Interview Cheat Sheet
- State the read/write asymmetry early: 10 ETA reads per driver location write. The ingestion path and query path scale differently and must be architecturally separated from the start.
- Contraction Hierarchies reduce a full-graph Dijkstra (100-500ms) to a bidirectional upward search (1-10ms) by contracting low-importance nodes offline. The 10-50x speedup is what makes sub-200ms routing possible at this scale.
- CH preprocessing reflects graph topology only, not traffic. Apply dynamic traffic as a speed overlay at query time. This means traffic updates never require re-running the expensive preprocessing step. This is the single most important fact to state early because it's the reason CH works with live traffic at all.
- Every driver in the fleet is a real-time traffic sensor. GPS probe vehicles are the ground truth source of segment speeds. Third-party feeds (TomTom, HERE) supplement for low-density roads.
- Use a Hidden Markov Model map matcher to assign GPS pings to road segments. Nearest-node lookup misattributes 10-20% of pings to parallel roads (highway vs. off-ramp). HMM uses speed and heading to disambiguate.
- Write traffic aggregation results to a Redis speed overlay, not the Road Network DB. Redis handles 1M+ SET ops per second. The main DB is never on the live traffic write path.
- Only trigger ETA recalculation when the driver moves 100+ meters or deviates 50+ meters from the route polyline.
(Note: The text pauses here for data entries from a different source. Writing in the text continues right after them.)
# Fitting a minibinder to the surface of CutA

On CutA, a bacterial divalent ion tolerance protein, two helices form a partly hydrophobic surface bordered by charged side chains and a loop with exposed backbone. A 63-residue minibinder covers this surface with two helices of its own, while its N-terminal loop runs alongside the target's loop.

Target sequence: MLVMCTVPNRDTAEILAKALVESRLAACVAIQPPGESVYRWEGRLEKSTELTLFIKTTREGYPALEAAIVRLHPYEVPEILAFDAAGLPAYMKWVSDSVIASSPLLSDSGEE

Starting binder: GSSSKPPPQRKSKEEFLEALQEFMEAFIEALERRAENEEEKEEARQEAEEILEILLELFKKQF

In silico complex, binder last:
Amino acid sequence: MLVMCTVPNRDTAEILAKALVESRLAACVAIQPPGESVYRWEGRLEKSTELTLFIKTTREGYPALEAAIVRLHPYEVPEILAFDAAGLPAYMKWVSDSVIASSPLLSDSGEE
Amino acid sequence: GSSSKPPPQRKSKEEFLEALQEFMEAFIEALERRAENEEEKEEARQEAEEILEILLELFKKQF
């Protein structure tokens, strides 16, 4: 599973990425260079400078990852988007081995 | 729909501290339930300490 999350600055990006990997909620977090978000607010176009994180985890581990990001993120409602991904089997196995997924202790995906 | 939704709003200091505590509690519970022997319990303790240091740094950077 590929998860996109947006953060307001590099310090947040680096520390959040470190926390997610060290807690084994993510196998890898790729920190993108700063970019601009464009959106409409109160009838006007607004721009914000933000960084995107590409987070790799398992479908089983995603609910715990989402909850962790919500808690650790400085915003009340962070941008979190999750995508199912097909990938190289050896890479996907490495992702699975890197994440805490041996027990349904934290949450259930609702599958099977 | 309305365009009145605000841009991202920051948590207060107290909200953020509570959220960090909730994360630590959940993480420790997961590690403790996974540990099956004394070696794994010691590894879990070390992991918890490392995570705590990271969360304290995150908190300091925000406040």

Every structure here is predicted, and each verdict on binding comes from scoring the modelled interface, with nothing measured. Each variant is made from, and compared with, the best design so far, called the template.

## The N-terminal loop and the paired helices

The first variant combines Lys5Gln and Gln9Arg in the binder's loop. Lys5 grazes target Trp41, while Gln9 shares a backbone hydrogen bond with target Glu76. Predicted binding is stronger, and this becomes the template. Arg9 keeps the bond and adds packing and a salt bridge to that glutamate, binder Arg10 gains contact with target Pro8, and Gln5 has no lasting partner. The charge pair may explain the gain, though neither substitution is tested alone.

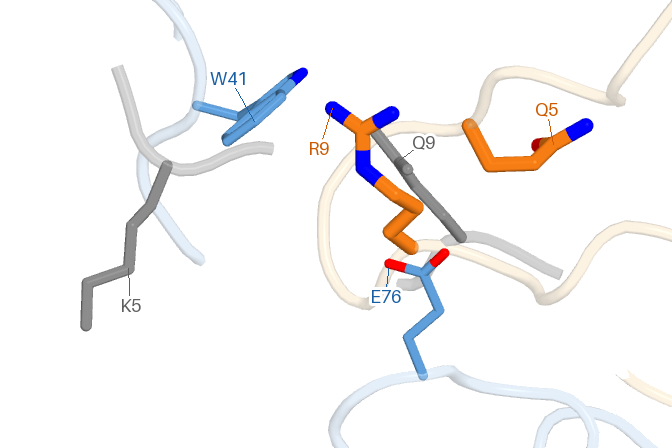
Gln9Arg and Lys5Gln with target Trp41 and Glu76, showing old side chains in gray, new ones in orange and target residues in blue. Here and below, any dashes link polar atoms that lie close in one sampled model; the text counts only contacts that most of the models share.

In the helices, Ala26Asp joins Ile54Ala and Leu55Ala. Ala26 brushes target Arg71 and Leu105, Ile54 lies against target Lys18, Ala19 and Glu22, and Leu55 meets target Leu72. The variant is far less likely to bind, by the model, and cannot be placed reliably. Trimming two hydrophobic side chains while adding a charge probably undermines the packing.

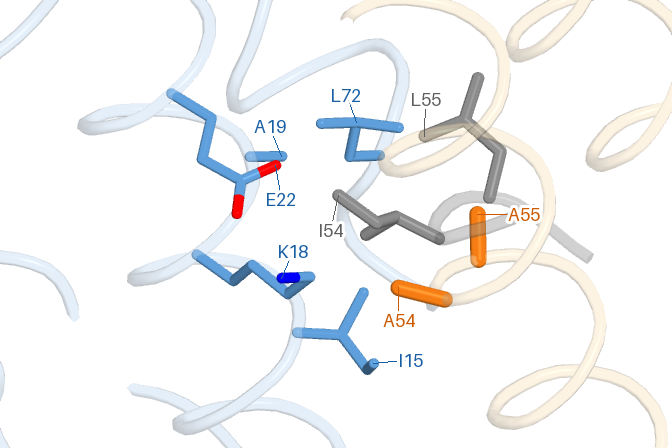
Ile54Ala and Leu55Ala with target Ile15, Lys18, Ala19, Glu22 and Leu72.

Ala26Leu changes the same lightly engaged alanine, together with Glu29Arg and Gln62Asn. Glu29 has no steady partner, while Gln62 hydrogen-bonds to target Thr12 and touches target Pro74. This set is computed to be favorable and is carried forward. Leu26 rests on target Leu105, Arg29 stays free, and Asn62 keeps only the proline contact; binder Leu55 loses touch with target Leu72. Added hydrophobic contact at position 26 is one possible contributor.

Recalculating on every ping is 10x the necessary routing compute.
- SSE over HTTP/2 is the correct push mechanism. It sends data only when the ETA changes, uses 2-4 KB of server memory per stream (versus 8-16 KB for raw TCP), and reconnects automatically on mobile network interruption.
- Use a consistent-hash load balancer to route each
trip_idto the same Push Service instance. This co-locates Kafka consumption and SSE connection state, eliminating inter-instance coordination on the push path. - Shard the routing cluster geographically by tile. Each server loads 10-15 GB of CH graph for its region. Over 95% of ride-sharing trips are intra-tile; the 5% that cross tiles use a two-hop boundary-node approximation.
- CH preprocessing must re-run when road topology changes (new bridge, permanent closure), not when traffic changes. These are separate operational events and should be treated as separate pipelines.
- For cross-cluster queries in logistics (long-haul trucking, airport transfers), maintain a highway-class global CH graph covering only major road edges. At 1-2% of total segments, it fits in 2-4 GB on any server and answers long-distance queries without requiring a full-world graph.
- The ETAResult Store is append-only and used for audit and post-trip accuracy analysis. Trip accuracy over time is the primary signal for tuning the CH speed overlay calibration and HMM map-match thresholds.